Top of Dataset records
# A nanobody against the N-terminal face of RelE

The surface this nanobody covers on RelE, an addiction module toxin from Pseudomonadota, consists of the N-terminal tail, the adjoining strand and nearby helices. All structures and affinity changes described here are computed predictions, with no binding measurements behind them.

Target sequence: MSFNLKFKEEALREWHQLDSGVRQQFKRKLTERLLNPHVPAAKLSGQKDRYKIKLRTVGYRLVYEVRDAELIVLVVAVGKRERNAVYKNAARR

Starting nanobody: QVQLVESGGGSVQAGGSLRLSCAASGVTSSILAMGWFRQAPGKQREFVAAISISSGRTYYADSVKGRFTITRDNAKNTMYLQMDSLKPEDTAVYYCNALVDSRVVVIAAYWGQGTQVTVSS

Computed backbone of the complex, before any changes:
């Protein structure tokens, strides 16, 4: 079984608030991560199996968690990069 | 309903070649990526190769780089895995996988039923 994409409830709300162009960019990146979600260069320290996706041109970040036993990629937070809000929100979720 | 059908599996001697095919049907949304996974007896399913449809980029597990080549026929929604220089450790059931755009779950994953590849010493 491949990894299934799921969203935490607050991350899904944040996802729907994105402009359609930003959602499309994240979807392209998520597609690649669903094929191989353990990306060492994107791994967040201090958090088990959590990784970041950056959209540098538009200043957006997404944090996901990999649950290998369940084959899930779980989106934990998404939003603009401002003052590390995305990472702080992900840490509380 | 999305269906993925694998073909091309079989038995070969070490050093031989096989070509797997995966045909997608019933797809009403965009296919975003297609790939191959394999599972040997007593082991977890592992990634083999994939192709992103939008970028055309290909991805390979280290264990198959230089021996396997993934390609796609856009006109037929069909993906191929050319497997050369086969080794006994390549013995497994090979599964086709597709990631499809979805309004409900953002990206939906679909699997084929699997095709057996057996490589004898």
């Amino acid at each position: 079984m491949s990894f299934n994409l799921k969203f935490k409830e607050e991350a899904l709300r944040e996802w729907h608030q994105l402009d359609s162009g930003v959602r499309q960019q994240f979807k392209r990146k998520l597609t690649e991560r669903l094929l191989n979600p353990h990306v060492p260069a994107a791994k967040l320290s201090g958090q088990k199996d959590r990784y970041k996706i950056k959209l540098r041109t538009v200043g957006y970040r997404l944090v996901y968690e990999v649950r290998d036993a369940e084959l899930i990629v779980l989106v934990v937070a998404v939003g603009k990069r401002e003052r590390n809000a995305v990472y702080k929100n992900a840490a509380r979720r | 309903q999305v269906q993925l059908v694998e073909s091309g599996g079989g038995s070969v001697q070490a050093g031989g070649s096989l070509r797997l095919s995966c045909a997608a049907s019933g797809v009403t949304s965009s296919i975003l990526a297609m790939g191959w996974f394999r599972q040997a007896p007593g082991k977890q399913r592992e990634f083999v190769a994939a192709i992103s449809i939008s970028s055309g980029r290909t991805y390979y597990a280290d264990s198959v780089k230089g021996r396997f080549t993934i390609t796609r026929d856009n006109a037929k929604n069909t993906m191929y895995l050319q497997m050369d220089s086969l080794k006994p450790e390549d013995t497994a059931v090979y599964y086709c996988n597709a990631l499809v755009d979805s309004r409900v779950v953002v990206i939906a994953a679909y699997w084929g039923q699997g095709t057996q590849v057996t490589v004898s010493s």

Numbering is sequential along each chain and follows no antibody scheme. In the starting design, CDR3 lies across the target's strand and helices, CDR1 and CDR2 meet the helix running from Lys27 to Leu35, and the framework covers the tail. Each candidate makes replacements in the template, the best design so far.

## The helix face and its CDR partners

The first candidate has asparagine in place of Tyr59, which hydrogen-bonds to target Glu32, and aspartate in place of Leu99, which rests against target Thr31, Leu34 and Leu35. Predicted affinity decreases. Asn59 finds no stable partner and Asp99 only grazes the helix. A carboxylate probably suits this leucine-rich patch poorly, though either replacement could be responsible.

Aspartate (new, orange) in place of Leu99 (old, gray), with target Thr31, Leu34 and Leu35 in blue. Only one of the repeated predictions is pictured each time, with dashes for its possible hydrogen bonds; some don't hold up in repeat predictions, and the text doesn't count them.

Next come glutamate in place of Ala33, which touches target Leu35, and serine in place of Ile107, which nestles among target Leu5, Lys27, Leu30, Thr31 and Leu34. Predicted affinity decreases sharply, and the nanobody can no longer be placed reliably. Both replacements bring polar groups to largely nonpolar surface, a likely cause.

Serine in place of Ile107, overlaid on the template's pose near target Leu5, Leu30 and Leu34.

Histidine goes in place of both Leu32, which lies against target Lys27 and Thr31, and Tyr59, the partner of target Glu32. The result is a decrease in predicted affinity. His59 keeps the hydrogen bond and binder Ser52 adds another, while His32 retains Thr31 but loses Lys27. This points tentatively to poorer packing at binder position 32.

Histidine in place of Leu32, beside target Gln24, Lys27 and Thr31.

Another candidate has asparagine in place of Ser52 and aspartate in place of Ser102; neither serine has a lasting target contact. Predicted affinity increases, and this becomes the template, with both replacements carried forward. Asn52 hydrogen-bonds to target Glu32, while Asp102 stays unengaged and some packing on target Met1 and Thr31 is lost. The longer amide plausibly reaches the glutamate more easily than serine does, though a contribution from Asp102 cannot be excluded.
Bottom of Dataset records
● The task: Across the whole listing, show each line where the word "RelE" occurs.

● Response to the exercise:
# A nanobody against the N-terminal face of RelE
The surface this nanobody covers on RelE, an addiction module toxin from Pseudomonadota, consists of the N-terminal tail, the adjoining strand and nearby helices. All structures and affinity changes described here are computed predictions, with no binding measurements behind them.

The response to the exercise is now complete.